她看着徐翼翼,又看了看那个沉默的、却散发着致命压迫感的男人,最后,她缓缓地,吐出了一口浊气。
那口气里,仿佛吐掉了她这半辈子,所有关于“依附”和“交易”的生存法则,那些她曾经引以为傲的手段,此刻都变得可笑又可悲。
“后勤,”她开口,声音不再是之前的尖锐和得意,而是带着一种被磨砺过的沙哑和一丝不易察觉的疲惫,“我该从哪儿开始?”
“现在,我让你照顾他们所有人。”徐翼翼直视她的眼睛,声音平静而坚定。
---
当晚,红姐被“请”进了中央控制室。
她换下了那身招摇的红裙,穿了一件普通的灰色工装,脸上那层厚重的浓妆也洗掉了,露出几颗淡淡的雀斑,反而让她那张艳丽的脸,多了几分真实和未经修饰的野性。
她没坐,就那么抱着胳膊,靠在门边,像一只随时准备亮出爪子的野猫,警惕地打量着房间里的一切。

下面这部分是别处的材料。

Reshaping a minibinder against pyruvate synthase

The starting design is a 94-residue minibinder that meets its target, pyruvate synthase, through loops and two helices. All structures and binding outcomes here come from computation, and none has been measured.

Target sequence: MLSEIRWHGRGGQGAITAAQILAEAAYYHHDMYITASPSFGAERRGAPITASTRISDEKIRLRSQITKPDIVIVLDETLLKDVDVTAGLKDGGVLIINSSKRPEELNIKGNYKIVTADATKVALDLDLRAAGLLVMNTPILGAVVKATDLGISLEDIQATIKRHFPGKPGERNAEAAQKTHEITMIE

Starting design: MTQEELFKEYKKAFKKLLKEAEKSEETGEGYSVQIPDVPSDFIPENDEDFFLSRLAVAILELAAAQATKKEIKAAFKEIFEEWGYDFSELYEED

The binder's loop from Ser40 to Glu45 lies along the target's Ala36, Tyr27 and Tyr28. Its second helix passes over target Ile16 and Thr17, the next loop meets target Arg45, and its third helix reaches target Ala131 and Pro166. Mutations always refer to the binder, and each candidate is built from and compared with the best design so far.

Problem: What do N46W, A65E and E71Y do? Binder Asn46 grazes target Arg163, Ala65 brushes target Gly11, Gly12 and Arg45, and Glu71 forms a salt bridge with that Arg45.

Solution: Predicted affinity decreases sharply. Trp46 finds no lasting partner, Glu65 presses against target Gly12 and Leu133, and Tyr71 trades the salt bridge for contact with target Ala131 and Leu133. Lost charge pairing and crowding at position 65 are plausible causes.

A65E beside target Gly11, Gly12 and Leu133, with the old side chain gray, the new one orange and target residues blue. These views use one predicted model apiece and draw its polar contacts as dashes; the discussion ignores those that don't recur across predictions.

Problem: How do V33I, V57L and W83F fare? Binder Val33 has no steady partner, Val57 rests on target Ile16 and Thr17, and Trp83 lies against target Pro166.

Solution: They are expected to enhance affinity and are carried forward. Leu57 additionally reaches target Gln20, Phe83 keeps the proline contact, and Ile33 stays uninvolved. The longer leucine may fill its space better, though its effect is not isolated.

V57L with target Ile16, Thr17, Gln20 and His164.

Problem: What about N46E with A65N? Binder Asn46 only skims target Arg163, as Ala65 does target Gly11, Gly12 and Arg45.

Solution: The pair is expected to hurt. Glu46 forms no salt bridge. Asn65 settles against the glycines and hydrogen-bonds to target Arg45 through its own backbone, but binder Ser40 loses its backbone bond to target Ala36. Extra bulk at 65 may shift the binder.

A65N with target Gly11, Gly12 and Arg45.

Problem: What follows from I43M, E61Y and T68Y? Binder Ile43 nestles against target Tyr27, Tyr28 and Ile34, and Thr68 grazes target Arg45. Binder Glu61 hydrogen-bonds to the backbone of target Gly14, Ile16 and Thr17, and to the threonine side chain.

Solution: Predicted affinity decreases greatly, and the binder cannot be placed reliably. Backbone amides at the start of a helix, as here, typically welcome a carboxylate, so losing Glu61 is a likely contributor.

徐翼翼坐在控制台前,头也没抬,只是在电子记录板上划拉着什么。
李二牛就坐在她旁边的阴影里,沉默地擦拭着一把匕首,金属和磨刀石摩擦的“唰唰”声,是这个房间里唯一的声响,规律,且冰冷,像极了废土上永无止歇的生存法则。
“你赢了。”红姐先开了口,声音有些沙哑,带着一丝不甘心,却也不得不承认这个事实。
“我没想跟你争输赢。”徐翼翼头也没抬,手指在屏幕上点动,似乎那些数据比红姐的妥协更重要。

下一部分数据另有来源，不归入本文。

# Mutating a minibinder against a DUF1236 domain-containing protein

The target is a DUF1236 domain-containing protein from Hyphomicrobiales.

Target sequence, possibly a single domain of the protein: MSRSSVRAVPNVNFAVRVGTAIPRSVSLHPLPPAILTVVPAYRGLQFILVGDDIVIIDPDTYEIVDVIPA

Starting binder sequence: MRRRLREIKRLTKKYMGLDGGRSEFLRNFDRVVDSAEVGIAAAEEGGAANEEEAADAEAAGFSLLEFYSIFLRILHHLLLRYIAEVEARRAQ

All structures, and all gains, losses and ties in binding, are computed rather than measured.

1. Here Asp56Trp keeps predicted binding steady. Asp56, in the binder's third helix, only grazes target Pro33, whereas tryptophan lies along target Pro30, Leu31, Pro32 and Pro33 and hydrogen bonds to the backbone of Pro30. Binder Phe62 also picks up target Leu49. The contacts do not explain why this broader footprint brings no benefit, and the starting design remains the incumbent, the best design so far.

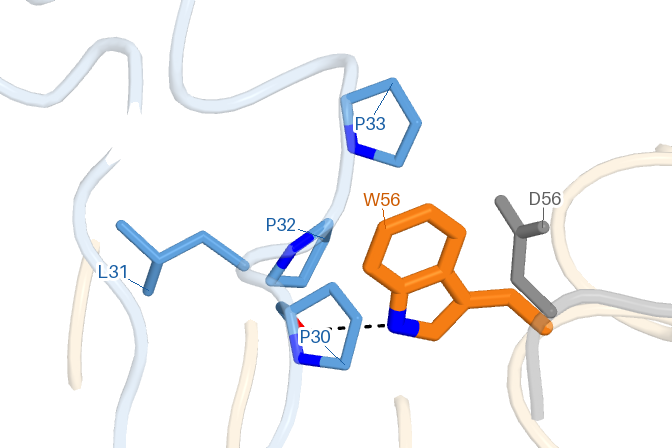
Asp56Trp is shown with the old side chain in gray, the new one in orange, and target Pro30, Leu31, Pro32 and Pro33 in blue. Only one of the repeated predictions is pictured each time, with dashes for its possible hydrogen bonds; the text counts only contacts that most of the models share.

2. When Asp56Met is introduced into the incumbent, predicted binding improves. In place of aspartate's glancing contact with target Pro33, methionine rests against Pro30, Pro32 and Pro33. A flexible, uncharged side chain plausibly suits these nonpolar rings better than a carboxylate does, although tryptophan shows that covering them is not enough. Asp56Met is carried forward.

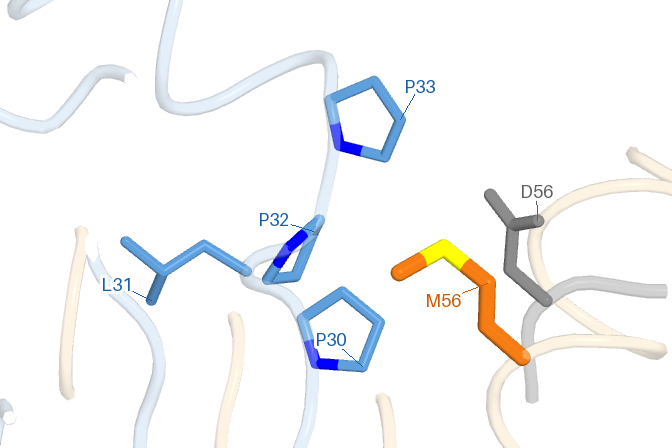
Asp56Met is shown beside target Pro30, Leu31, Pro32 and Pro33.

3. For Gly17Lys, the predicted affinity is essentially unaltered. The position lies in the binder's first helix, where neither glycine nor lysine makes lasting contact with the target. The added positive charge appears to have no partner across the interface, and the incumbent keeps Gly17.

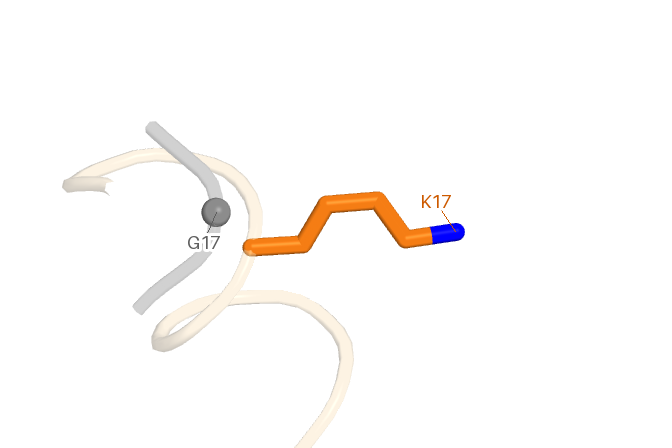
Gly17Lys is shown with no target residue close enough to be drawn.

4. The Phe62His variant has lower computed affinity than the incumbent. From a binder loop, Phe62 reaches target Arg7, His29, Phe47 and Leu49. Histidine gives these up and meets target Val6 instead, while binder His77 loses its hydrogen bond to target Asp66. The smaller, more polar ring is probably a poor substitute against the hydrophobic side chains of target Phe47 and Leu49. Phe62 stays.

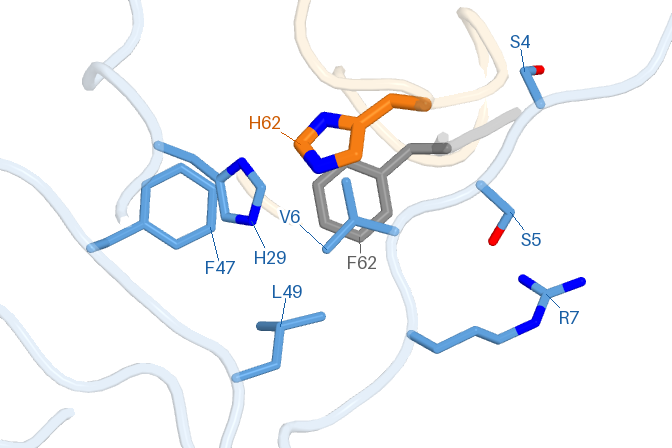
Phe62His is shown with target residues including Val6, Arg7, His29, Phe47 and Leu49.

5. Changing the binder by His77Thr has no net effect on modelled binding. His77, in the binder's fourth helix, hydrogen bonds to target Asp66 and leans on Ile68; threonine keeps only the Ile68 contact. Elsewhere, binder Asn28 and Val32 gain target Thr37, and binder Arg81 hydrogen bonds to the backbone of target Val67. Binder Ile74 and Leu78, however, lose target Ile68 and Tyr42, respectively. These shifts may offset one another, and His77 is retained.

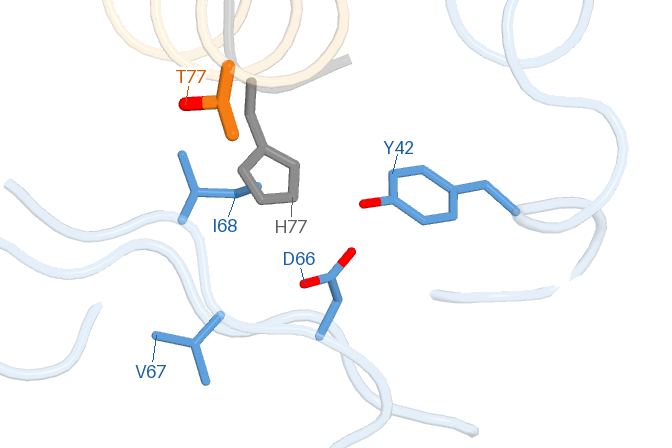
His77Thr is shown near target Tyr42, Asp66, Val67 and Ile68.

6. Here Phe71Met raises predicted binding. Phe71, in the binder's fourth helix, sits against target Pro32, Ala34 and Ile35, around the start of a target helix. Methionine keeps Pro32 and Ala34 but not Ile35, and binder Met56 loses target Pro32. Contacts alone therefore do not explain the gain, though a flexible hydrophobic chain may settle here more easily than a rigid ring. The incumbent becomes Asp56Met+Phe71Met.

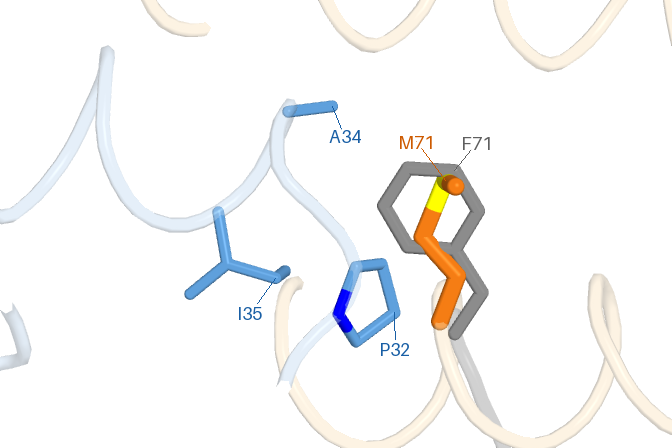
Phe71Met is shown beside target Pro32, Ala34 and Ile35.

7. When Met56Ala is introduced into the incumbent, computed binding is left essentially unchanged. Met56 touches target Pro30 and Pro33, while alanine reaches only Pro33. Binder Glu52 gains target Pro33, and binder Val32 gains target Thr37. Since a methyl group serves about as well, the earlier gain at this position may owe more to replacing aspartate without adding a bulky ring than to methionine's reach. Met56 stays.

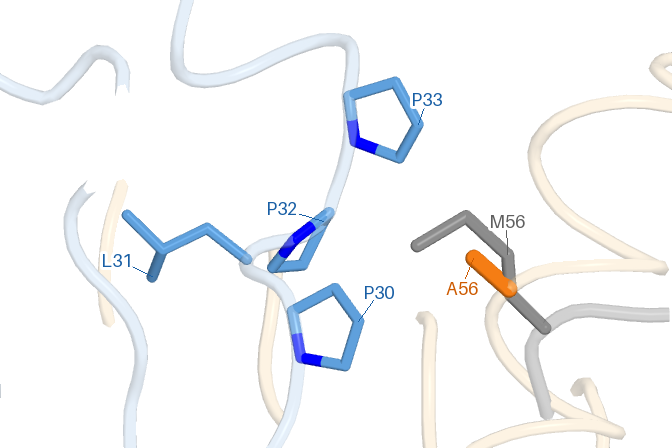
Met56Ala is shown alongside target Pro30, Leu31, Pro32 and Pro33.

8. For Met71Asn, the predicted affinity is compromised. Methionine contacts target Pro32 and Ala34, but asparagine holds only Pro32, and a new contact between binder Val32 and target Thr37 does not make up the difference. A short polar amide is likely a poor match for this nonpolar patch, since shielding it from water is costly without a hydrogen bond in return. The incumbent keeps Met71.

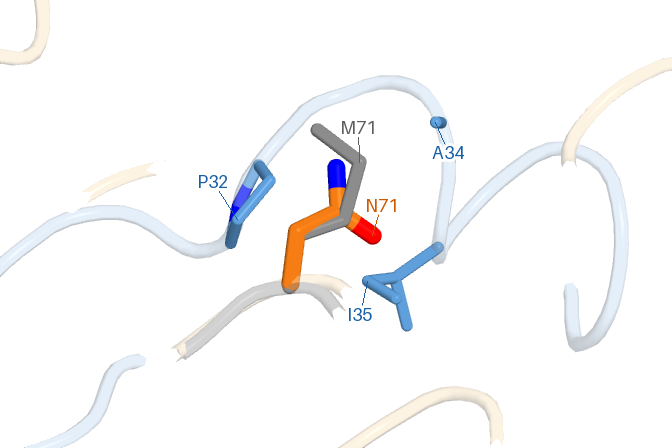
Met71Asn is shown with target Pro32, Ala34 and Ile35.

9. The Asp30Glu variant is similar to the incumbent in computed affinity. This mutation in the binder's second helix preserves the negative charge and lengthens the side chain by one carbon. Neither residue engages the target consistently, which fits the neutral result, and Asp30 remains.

“少来这套。”红姐嗤笑一声,语气里带着几分自嘲和不屑,“在这片废土上,女人想活下去,要么靠男人,要么靠自己够狠。你现在赢了,不就是因为你找的这个男人,比独眼更强吗?”
她抬起下巴,瞥了一眼阴影里的李二牛,话里带刺,试图将徐翼翼也拉入她所鄙夷的“靠男人”阵营:“说到底,你跟我,有什么区别?不都是靠着男人的拳头,才能站直了腰说话。”
徐翼翼划动屏幕的手,停了。
她关掉记录板,转过身,第一次,正眼看着这个女人。她的目光清澈而锐利,没有一丝波澜。
“你知道吗,在我来的那个地方,女人不需要靠男人。”
红姐愣了一下,这个说法,简直是废土上最荒谬的谎言。
“她们可以自己开公司,自己造飞船,自己竞选一个国家的最高领袖。”徐翼翼的声音很平,像在陈述一个再普通不过的事实,“她们穿高跟鞋,不是为了取悦谁,是为了踩着那些瞧不起她们的男人的脸上,告诉他们,‘老娘来了’。”
红姐的脸上,第一次露出了困惑的表情。她想象不出那样的世界,那样的女人。在她眼里,高跟鞋是为了让腿看起来更长,为了让男人多看一眼。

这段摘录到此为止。